• Work request
Look below for the line with "Glycine itself only"; begin the copy there and stop after the line with "## 7. F101S+F104M", keeping the text exact and the pictures out.

====

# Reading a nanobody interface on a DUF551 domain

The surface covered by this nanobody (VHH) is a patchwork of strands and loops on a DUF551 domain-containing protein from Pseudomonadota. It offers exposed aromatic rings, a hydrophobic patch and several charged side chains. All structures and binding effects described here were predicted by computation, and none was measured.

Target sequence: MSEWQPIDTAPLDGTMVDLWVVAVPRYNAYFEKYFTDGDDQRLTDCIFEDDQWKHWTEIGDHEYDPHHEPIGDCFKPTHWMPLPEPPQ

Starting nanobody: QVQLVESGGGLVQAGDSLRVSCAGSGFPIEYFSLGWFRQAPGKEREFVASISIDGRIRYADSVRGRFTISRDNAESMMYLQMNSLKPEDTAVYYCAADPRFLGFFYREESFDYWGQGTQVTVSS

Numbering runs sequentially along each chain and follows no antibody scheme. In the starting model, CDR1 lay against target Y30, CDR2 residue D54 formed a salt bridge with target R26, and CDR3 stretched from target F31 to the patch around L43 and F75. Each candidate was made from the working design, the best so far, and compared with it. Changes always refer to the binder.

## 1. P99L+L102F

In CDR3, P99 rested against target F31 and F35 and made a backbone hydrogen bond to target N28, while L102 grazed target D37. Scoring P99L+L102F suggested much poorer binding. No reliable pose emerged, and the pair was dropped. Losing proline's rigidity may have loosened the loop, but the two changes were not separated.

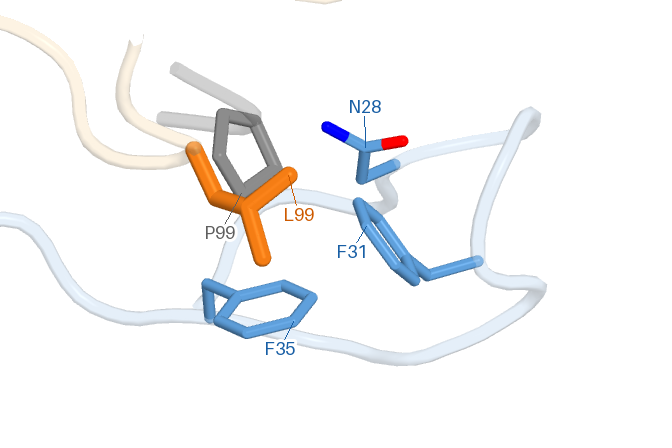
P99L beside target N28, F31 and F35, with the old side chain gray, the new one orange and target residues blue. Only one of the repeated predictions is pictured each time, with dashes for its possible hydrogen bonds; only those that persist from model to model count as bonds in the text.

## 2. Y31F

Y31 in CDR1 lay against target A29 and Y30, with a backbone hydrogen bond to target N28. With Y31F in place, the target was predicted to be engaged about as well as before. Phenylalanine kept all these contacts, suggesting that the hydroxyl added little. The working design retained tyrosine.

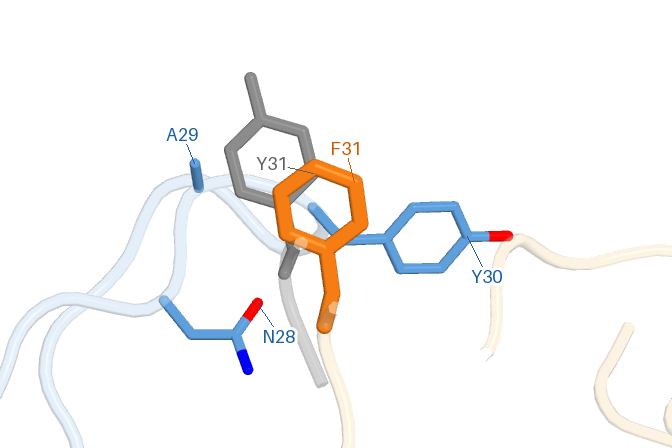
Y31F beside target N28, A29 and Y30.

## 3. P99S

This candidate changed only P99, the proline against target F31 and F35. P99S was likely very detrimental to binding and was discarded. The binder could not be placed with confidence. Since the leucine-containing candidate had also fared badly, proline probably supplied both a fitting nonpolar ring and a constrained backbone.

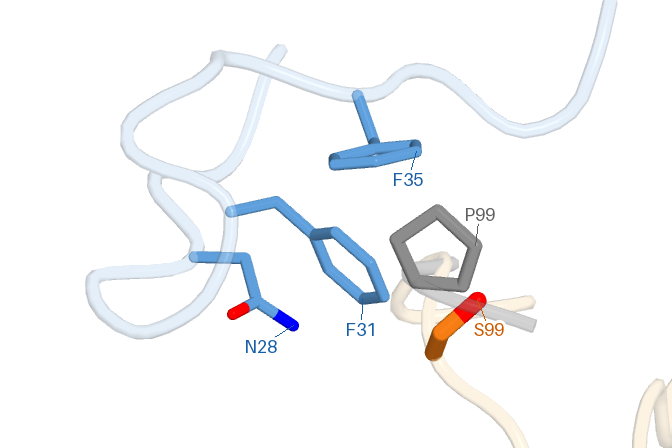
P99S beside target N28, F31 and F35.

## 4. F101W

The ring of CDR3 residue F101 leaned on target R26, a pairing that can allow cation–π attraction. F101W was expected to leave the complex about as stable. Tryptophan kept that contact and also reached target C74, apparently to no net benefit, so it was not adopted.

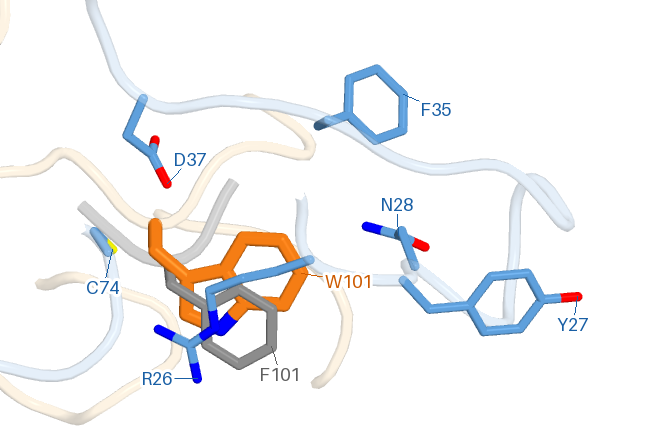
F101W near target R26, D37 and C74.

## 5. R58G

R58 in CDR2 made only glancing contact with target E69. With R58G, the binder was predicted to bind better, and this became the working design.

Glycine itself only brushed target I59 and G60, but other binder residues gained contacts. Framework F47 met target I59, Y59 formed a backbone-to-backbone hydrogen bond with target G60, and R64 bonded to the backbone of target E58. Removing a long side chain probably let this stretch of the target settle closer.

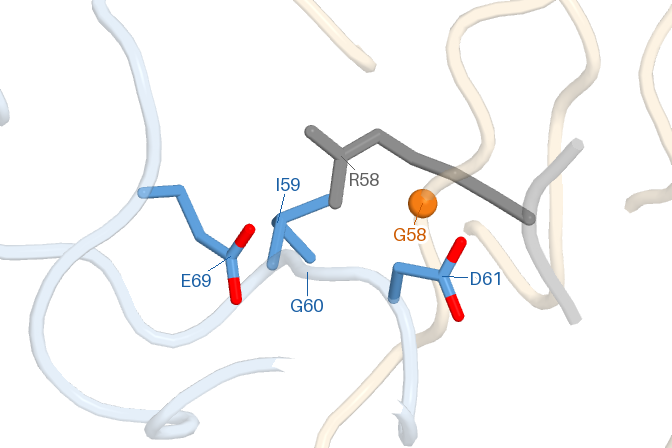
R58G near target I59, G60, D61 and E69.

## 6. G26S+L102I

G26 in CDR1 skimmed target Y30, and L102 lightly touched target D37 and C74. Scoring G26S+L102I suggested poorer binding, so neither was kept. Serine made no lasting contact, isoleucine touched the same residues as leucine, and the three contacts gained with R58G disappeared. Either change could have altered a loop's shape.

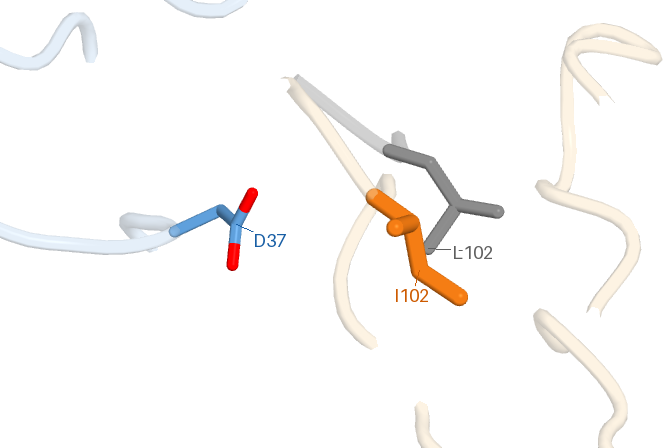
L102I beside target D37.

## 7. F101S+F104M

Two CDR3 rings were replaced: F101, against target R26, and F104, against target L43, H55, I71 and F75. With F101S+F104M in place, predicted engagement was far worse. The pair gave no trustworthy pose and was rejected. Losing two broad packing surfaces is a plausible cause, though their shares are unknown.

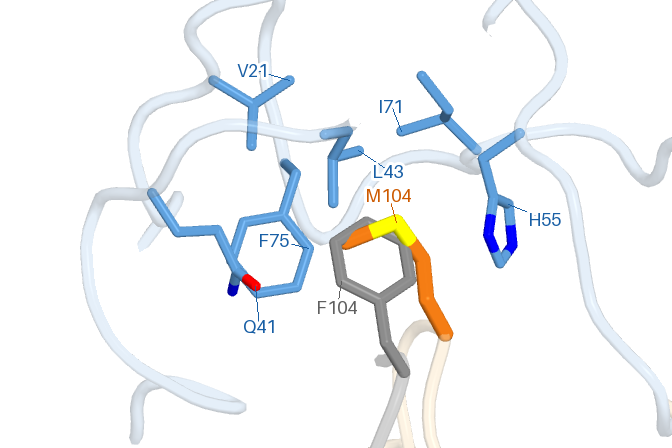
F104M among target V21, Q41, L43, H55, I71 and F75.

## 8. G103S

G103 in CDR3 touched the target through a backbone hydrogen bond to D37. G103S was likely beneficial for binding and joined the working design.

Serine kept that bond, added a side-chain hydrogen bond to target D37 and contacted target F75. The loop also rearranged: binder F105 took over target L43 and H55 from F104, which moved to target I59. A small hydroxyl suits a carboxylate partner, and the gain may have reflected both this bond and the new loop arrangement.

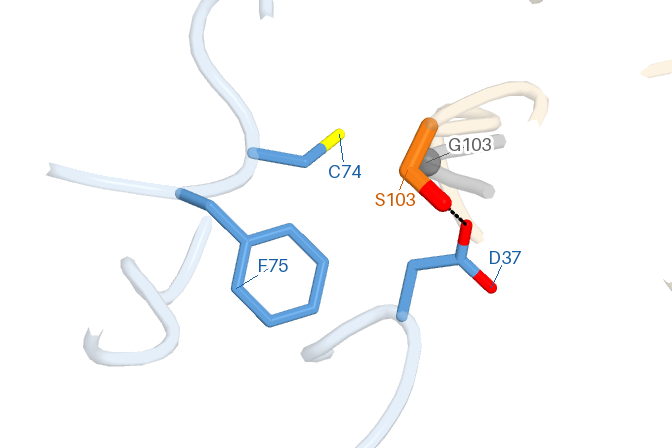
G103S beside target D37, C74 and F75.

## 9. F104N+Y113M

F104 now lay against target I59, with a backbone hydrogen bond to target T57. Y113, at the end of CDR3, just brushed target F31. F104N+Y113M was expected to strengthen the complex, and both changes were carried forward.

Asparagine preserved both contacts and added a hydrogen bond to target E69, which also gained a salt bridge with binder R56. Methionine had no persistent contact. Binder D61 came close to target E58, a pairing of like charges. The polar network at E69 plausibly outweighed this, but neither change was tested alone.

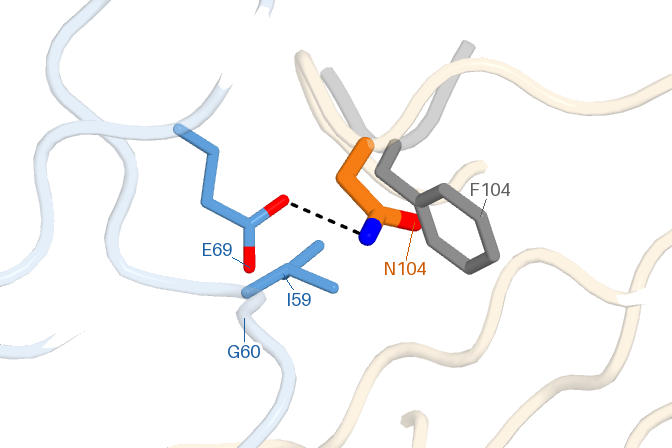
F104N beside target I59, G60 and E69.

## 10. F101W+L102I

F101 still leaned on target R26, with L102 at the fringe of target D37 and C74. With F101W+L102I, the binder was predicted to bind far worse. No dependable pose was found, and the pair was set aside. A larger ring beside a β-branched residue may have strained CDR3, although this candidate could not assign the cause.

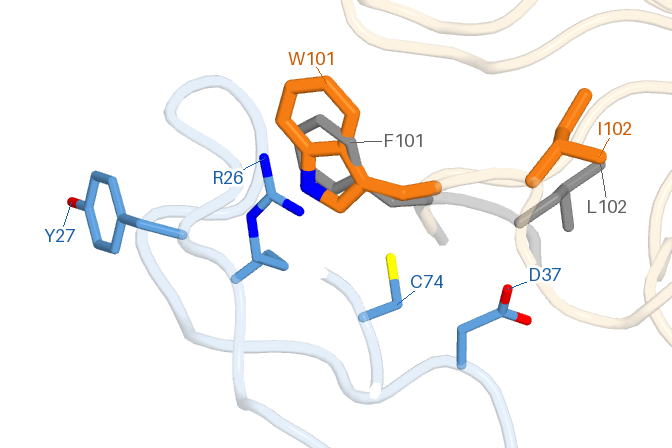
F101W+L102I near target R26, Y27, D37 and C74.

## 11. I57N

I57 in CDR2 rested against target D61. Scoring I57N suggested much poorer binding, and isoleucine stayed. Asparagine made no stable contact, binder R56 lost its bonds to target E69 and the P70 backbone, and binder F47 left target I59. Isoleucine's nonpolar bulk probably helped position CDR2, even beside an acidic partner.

====

• Reply to the task
Glycine itself only brushed target I59 and G60, but other binder residues gained contacts. Framework F47 met target I59, Y59 formed a backbone-to-backbone hydrogen bond with target G60, and R64 bonded to the backbone of target E58. Removing a long side chain probably let this stretch of the target settle closer.

R58G near target I59, G60, D61 and E69.

## 6. G26S+L102I

G26 in CDR1 skimmed target Y30, and L102 lightly touched target D37 and C74. Scoring G26S+L102I suggested poorer binding, so neither was kept. Serine made no lasting contact, isoleucine touched the same residues as leucine, and the three contacts gained with R58G disappeared. Either change could have altered a loop's shape.

L102I beside target D37.

## 7. F101S+F104M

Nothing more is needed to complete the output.